Some of you have probably seen the announcement that we’re going to support NVidia’s Tegra 2 chipset. This is the first of various things we’re ready to announce and also says something about how we see the world: there’s chipsets and OSes (and then there’s the physical devices). We work on supporting a chipset (like SGX/ARM for iPhone) and we work on supporting an OS (Windows, MacOSX, iPhoneOSX). Behind the huge range of mobile devices mentioned above, there’s a somewhat smaller list of stacks: Broadcom, Qualcomm, Apple, NVidia Tegra – with an OS on top: iPhoneOSX, Windows CE, Linux, Android, etc. those are the ones that are real work for us to support—but once we have some more of these, adding new devices shouldn’t be that hard.
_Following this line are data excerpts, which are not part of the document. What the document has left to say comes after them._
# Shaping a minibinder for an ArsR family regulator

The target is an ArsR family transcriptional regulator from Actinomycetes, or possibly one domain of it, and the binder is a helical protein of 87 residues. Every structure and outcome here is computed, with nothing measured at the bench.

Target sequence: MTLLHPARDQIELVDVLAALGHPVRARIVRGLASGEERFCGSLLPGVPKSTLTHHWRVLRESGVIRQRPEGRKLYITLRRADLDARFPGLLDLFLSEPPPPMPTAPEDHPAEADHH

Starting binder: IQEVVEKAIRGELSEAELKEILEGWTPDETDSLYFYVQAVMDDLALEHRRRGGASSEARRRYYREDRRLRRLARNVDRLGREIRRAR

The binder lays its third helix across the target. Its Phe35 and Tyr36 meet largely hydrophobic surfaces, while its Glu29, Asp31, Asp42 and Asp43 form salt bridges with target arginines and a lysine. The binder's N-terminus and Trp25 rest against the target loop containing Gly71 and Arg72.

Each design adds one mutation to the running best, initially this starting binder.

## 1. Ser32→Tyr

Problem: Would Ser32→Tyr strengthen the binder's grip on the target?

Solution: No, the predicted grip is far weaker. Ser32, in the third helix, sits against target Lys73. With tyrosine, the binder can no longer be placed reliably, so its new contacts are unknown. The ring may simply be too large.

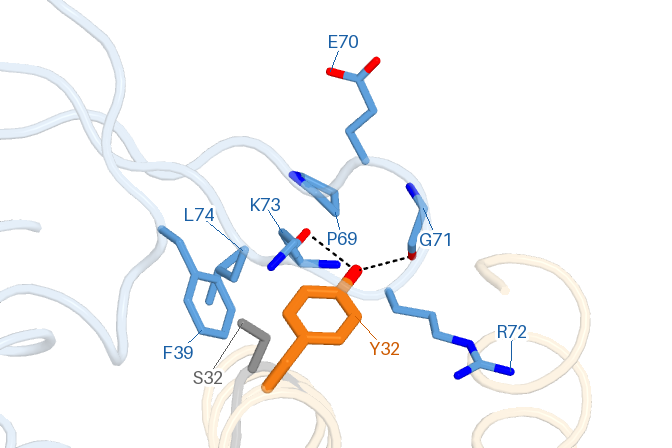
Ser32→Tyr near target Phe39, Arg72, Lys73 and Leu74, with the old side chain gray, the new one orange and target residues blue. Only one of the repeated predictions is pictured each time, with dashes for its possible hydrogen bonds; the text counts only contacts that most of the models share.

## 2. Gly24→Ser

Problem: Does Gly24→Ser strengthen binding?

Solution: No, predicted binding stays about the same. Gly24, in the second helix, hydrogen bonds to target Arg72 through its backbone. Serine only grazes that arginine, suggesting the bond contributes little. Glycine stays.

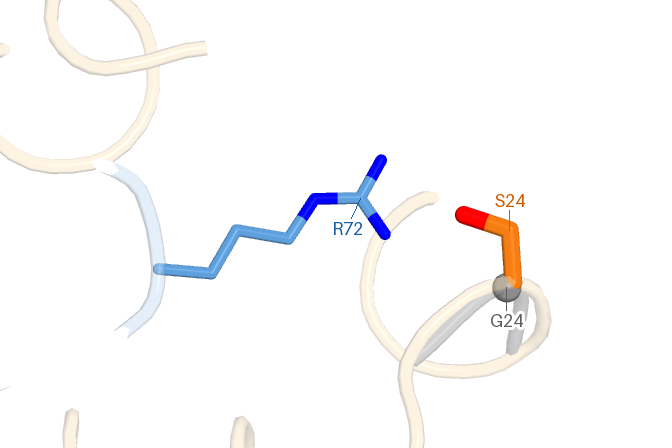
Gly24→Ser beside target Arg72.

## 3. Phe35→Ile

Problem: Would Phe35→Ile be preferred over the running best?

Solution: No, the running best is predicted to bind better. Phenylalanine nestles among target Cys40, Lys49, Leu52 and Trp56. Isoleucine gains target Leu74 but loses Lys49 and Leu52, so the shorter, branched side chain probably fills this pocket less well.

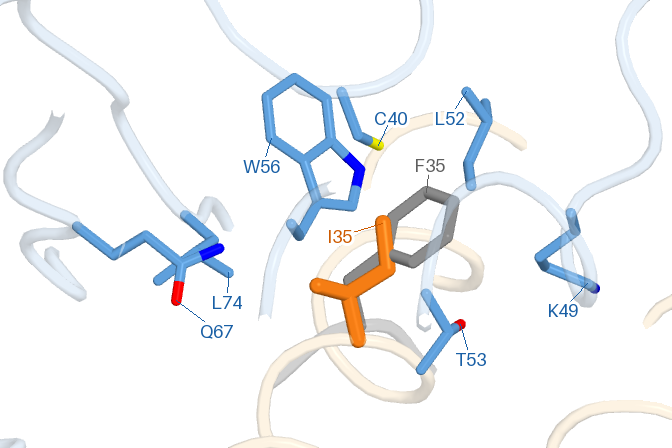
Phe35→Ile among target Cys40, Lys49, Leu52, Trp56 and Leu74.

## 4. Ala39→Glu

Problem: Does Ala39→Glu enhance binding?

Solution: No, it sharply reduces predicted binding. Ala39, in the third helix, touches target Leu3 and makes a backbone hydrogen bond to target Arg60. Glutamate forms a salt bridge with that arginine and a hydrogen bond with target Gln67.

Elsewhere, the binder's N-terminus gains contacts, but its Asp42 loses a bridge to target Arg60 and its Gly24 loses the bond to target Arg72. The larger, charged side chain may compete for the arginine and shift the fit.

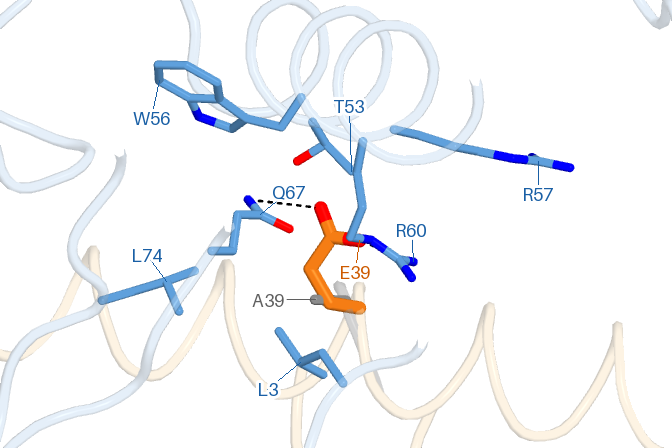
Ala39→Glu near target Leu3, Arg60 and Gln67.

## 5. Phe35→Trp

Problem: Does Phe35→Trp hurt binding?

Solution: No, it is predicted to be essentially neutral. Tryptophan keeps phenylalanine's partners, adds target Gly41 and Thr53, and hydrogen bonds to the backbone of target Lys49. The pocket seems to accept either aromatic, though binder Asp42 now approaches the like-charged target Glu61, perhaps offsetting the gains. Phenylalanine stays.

And then there’s the Apple tablet (sure, there’s others—but who really cares?). I expect it to be Mac OS X-based, probably some SGX/ARM chipset – while I know as little as anyone else, I’m basically thinking of an oversized and clocked iPhone 3GS. Supporting it will be some pain, but nothing major (these things are hard to say – half the time on the original iPhone port was spent on one single issue).